*TASK DIRECTIONS*. From the entries below, copy exactly the lines from the one that contains "Interviewer: What about Leu50Phe + Tyr97His?" through the one that contains "Interviewer: How does", both included, and only those.

*RECORDS FOR THIS TASK*.
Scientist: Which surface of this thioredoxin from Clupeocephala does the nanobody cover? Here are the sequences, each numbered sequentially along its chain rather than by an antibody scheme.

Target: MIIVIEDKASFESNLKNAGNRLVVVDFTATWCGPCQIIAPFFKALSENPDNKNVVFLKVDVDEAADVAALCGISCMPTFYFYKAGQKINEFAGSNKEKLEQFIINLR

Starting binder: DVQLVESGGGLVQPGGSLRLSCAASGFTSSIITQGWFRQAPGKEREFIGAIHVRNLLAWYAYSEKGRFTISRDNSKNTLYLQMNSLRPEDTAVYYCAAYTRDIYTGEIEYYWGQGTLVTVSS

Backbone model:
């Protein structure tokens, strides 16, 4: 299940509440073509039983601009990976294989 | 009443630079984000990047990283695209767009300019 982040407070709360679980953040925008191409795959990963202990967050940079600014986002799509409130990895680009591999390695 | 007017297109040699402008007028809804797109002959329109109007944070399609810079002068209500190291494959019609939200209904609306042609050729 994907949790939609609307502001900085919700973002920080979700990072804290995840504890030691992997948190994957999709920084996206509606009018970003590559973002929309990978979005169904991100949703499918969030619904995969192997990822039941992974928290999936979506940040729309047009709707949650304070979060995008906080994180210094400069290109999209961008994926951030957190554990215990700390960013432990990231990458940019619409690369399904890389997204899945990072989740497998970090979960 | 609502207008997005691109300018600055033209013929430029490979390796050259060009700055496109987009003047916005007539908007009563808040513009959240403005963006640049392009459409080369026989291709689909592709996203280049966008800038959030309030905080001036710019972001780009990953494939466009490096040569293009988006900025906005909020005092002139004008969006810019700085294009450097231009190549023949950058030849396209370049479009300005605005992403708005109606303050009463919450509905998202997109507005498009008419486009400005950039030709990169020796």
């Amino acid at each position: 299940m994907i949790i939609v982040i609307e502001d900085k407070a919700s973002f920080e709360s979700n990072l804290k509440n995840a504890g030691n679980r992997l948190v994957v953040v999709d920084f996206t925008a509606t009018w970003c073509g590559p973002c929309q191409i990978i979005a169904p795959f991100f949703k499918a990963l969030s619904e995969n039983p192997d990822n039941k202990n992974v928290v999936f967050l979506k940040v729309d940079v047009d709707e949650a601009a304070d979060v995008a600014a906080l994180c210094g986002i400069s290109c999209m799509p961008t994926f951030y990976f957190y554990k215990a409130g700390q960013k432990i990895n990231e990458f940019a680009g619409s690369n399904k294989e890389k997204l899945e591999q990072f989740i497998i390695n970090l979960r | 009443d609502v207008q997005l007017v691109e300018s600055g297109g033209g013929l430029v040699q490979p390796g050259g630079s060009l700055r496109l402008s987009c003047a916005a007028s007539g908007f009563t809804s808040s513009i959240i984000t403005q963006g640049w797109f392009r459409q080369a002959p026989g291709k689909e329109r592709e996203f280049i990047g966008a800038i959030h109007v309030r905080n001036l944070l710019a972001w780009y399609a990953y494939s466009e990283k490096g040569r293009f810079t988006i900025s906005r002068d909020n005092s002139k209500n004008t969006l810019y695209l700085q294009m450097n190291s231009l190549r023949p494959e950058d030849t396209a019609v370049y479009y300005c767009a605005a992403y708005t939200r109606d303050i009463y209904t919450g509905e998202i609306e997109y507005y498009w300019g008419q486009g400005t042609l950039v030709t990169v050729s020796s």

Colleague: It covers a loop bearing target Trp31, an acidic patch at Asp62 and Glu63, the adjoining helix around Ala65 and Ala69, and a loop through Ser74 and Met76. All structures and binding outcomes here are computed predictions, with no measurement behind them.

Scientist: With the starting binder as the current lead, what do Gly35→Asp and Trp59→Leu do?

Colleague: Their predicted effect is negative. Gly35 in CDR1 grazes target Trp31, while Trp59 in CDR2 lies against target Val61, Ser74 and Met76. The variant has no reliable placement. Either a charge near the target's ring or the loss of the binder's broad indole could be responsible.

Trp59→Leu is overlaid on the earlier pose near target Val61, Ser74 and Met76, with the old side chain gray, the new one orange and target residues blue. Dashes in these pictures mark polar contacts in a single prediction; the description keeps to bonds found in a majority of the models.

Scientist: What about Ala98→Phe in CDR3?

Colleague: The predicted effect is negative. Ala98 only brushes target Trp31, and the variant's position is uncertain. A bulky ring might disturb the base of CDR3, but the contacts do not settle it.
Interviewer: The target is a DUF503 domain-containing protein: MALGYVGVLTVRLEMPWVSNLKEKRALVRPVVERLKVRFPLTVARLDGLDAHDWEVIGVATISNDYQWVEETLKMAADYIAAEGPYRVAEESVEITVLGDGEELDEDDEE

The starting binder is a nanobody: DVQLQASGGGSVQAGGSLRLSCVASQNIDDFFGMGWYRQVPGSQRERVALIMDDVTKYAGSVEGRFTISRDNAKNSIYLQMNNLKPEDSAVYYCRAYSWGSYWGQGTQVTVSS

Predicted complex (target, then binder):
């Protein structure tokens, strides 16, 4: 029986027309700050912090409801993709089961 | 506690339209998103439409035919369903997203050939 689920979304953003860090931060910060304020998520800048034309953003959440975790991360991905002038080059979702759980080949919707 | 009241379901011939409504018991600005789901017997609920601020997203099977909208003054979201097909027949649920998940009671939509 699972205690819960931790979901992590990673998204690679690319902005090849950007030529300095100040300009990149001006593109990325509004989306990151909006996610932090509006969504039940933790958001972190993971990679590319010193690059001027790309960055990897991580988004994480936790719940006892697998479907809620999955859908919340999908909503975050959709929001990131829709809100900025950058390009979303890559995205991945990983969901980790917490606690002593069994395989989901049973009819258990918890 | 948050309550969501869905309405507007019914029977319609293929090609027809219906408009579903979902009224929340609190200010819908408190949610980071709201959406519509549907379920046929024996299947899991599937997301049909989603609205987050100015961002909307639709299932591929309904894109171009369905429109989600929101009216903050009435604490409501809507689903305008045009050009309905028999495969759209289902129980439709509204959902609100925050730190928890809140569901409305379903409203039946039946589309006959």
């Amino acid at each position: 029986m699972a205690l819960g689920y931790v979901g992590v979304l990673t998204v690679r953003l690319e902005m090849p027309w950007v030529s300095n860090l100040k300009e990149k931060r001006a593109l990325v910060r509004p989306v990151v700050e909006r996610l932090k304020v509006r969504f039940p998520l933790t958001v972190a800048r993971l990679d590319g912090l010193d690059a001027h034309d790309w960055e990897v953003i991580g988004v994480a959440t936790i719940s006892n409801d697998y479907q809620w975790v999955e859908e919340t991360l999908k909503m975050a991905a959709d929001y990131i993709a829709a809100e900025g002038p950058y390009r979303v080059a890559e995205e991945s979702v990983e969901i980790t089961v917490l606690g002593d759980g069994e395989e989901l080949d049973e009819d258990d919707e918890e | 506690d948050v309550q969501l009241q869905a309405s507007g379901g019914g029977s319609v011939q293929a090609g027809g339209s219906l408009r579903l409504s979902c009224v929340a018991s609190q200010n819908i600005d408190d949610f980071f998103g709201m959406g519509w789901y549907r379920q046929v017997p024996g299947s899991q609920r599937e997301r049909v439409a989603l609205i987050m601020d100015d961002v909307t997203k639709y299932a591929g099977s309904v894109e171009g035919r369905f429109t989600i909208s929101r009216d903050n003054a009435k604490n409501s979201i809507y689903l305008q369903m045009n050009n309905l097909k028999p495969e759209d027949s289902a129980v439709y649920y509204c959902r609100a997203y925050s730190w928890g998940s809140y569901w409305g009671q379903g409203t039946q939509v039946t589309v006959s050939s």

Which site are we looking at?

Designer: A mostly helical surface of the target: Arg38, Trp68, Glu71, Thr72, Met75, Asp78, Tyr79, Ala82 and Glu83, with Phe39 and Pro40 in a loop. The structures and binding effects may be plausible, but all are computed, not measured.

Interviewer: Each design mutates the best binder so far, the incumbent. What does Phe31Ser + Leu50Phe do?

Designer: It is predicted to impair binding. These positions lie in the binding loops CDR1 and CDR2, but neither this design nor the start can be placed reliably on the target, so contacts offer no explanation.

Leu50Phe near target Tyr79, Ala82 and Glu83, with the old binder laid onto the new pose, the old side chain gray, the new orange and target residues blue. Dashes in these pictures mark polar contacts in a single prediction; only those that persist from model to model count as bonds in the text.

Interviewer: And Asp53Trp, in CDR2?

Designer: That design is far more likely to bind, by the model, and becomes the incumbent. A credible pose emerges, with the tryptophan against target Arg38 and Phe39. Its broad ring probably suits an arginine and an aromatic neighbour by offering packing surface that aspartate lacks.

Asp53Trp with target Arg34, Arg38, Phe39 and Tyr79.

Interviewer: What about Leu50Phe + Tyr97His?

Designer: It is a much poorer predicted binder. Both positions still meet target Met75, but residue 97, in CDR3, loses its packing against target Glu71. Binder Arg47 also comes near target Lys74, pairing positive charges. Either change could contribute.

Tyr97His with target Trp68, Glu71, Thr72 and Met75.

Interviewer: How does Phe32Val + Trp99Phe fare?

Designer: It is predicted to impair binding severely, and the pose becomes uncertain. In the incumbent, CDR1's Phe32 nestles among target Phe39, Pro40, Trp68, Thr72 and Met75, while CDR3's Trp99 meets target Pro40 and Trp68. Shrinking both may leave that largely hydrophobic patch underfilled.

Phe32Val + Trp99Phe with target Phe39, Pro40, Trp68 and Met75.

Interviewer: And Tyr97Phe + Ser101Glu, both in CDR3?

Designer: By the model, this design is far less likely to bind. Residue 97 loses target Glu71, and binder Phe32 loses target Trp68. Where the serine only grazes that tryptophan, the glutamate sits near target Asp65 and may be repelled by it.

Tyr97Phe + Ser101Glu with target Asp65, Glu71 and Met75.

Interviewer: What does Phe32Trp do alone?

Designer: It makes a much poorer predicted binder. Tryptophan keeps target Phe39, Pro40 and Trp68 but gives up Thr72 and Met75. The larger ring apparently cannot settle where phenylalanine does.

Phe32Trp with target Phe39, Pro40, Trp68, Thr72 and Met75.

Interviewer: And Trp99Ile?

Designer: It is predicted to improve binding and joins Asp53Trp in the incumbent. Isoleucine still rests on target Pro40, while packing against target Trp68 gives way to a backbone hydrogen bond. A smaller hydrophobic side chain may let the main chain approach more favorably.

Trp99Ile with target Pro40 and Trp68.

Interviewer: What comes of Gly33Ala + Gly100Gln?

*SOLUTION TO THIS TASK*.
Interviewer: What about Leu50Phe + Tyr97His?

Designer: It is a much poorer predicted binder. Both positions still meet target Met75, but residue 97, in CDR3, loses its packing against target Glu71. Binder Arg47 also comes near target Lys74, pairing positive charges. Either change could contribute.

Tyr97His with target Trp68, Glu71, Thr72 and Met75.

Interviewer: How does Phe32Val + Trp99Phe fare?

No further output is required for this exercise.